Далеко не все знали, что у него кроме Поэзии была еще и вторая любовь — Скульптура ; что он был участником более пятнадцати художественных выставок, в том числе персональных (московских и европейских). Об этой второй любви считаю нужным сказать во весь голос, потому что многое из того, что сделано им в Поэзии, вышло из нее.
При словах “скульптура”, “скульптор” мы сразу представляем себе мрамор, бронзу... и что там еще?.. гипс, глину... Ничего этого не было в представшей передо мной впервые его “мастерской”, потому что таковою для него в то лето была сама Природа в излюбленном им интерьере: берег моря, силуэты гор, синий купол неба... Крым! Именно в этой “мастерской” я впервые увидел его... Увидел в работе, в минуту вдохновения, а точнее — творческого азарта... Увидел и восхитился им!
А что же было под рукой у него вместо мрамора? Камни! Обыкновенные камни... Впрочем, это для нас, бесталанных, “обыкновенные”... Для него — если прибегнуть к сравнению из поэтического ряда — они были как бы задуманными, но еще не написанными стихотворениями, а если выразить это языком скульптора — были материалом, заготовками для будущих скульптурных работ, заготовками, созданными самой Природой.

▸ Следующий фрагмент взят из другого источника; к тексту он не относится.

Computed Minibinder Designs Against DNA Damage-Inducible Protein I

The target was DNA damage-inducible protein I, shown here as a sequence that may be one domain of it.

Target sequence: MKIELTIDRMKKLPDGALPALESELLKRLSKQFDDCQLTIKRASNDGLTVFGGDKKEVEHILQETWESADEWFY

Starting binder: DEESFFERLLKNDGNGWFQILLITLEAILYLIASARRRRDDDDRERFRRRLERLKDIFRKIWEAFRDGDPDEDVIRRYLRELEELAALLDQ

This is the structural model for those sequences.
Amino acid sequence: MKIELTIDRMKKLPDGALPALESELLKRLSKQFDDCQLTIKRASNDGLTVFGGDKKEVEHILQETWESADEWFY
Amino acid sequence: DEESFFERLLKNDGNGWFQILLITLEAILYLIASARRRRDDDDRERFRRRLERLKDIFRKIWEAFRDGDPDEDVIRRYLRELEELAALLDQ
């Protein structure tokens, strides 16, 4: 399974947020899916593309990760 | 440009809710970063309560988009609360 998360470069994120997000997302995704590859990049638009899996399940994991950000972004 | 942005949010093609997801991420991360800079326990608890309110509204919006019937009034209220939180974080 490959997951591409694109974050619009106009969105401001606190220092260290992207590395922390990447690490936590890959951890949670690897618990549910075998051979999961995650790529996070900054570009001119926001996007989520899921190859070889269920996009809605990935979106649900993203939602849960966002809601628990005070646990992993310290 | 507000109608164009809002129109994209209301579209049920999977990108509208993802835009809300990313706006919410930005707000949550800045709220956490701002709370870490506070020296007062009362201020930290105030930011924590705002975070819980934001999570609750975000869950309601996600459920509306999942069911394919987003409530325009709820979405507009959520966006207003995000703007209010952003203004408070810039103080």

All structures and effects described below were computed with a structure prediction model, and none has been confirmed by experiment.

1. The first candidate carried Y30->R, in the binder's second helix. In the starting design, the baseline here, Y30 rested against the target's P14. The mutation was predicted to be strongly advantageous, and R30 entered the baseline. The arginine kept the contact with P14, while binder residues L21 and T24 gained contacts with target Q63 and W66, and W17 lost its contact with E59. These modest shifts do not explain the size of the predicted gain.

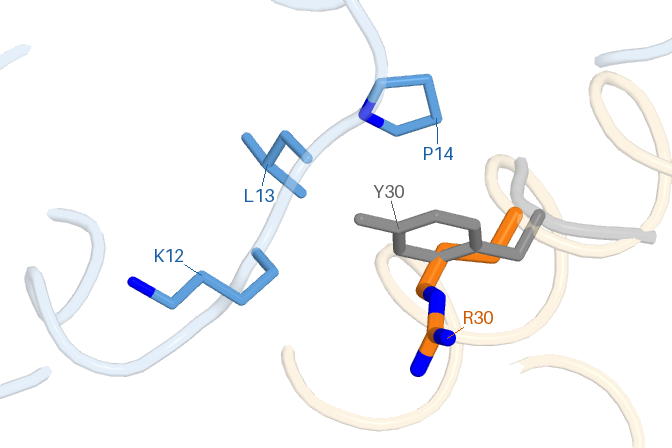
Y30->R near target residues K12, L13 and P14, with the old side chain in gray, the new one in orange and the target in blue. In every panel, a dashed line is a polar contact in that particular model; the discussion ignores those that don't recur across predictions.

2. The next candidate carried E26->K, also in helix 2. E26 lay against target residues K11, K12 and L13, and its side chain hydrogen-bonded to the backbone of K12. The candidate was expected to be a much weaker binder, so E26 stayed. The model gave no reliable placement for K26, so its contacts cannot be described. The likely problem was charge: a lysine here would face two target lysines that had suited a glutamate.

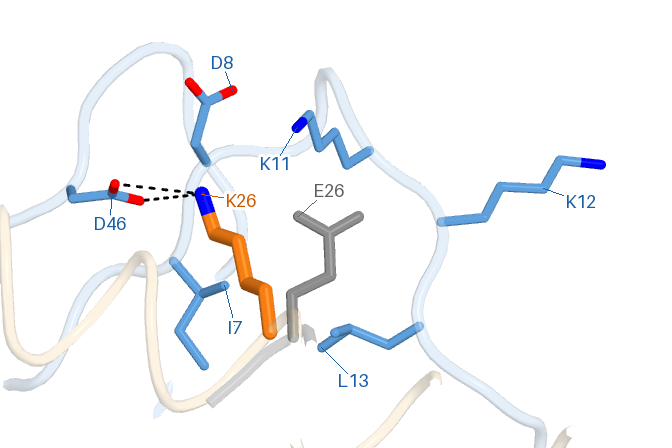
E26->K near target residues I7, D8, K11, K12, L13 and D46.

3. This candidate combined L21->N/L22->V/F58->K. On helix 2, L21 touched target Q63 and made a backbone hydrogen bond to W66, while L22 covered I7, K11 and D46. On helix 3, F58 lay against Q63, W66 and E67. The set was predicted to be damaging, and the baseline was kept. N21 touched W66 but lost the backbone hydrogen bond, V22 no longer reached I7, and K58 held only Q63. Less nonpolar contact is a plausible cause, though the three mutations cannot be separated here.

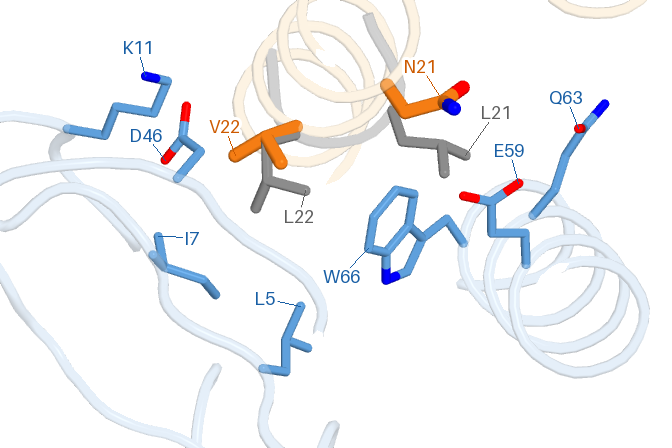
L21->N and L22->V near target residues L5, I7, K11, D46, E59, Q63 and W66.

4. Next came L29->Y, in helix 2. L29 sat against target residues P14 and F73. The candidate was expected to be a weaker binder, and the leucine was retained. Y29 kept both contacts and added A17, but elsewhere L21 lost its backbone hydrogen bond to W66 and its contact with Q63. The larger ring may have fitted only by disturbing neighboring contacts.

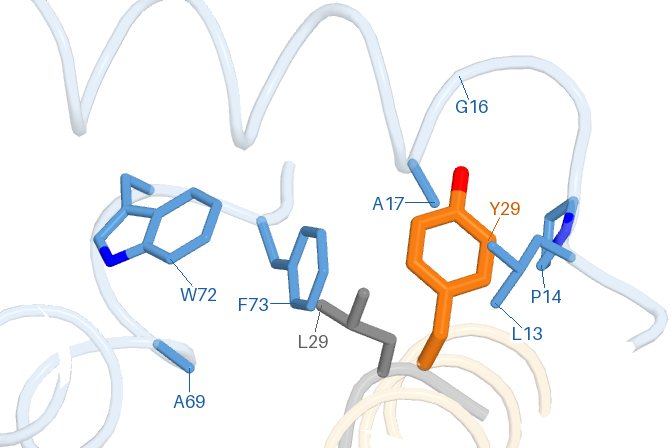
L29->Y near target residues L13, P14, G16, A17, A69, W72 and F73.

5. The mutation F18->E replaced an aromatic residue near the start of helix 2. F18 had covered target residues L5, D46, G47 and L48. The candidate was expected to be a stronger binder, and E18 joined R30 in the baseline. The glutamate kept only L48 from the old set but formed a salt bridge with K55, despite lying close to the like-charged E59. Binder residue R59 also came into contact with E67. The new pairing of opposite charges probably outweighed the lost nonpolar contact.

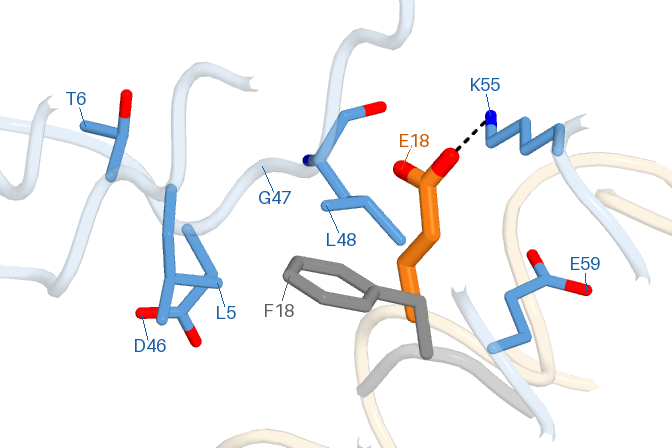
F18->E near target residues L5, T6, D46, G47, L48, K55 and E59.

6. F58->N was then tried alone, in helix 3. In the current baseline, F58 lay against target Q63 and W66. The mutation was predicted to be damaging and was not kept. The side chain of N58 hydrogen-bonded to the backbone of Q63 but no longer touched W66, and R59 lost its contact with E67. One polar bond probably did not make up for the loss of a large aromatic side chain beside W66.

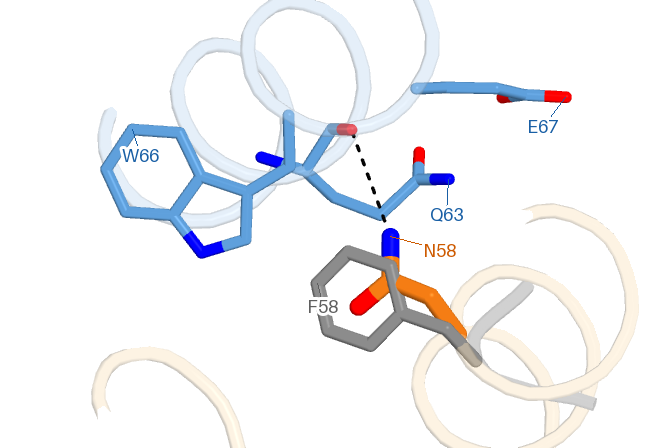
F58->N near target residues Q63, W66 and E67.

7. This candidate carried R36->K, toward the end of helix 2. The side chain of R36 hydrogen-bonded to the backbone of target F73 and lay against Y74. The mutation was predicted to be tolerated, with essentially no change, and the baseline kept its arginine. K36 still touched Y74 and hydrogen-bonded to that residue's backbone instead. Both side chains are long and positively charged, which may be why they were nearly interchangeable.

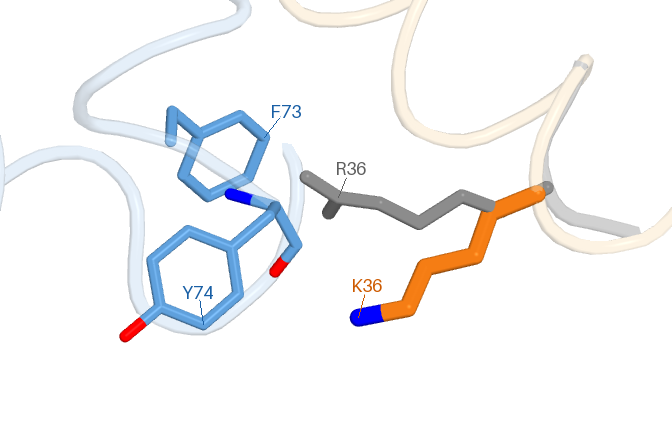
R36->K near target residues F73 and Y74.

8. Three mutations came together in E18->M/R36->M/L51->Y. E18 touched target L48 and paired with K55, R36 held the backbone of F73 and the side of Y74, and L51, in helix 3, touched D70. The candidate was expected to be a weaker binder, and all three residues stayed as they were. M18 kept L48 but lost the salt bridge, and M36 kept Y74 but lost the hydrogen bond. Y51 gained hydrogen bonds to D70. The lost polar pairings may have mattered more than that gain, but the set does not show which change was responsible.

В “общении” с камнем, в “контакте” с ним талант Виктора Гончарова неожиданно засверкал еще одной яркой гранью. Кажется, он понял это и сам. И всем, кто считал такое “общение”, по меньшей мере, странным, по-дружески объяснял:
Я камень в руки брать люблю,
Подолгу с ним шептаться.
Потом я так его рублю,
Что не могу расстаться.
Берег Черного моря, особенно в окрестностях Коктебеля, где при советской власти круглогодично функционировал прекрасно обустроенный Всесоюзный Дом творчества писателей, был достаточно щедр на нужный Виктору “материал”. Дело было за малым — уметь увидеть в бесконечных россыпях обкатанных, отшлифованных прибоем больших и малых камней те, в которых, как говорил он, “есть душа”, скрыт невидимый неискушенному взгляду замысел, образ: “Камушки, камни мои, / Песчаник, базальт, гранит — / Каждый свое хранит”.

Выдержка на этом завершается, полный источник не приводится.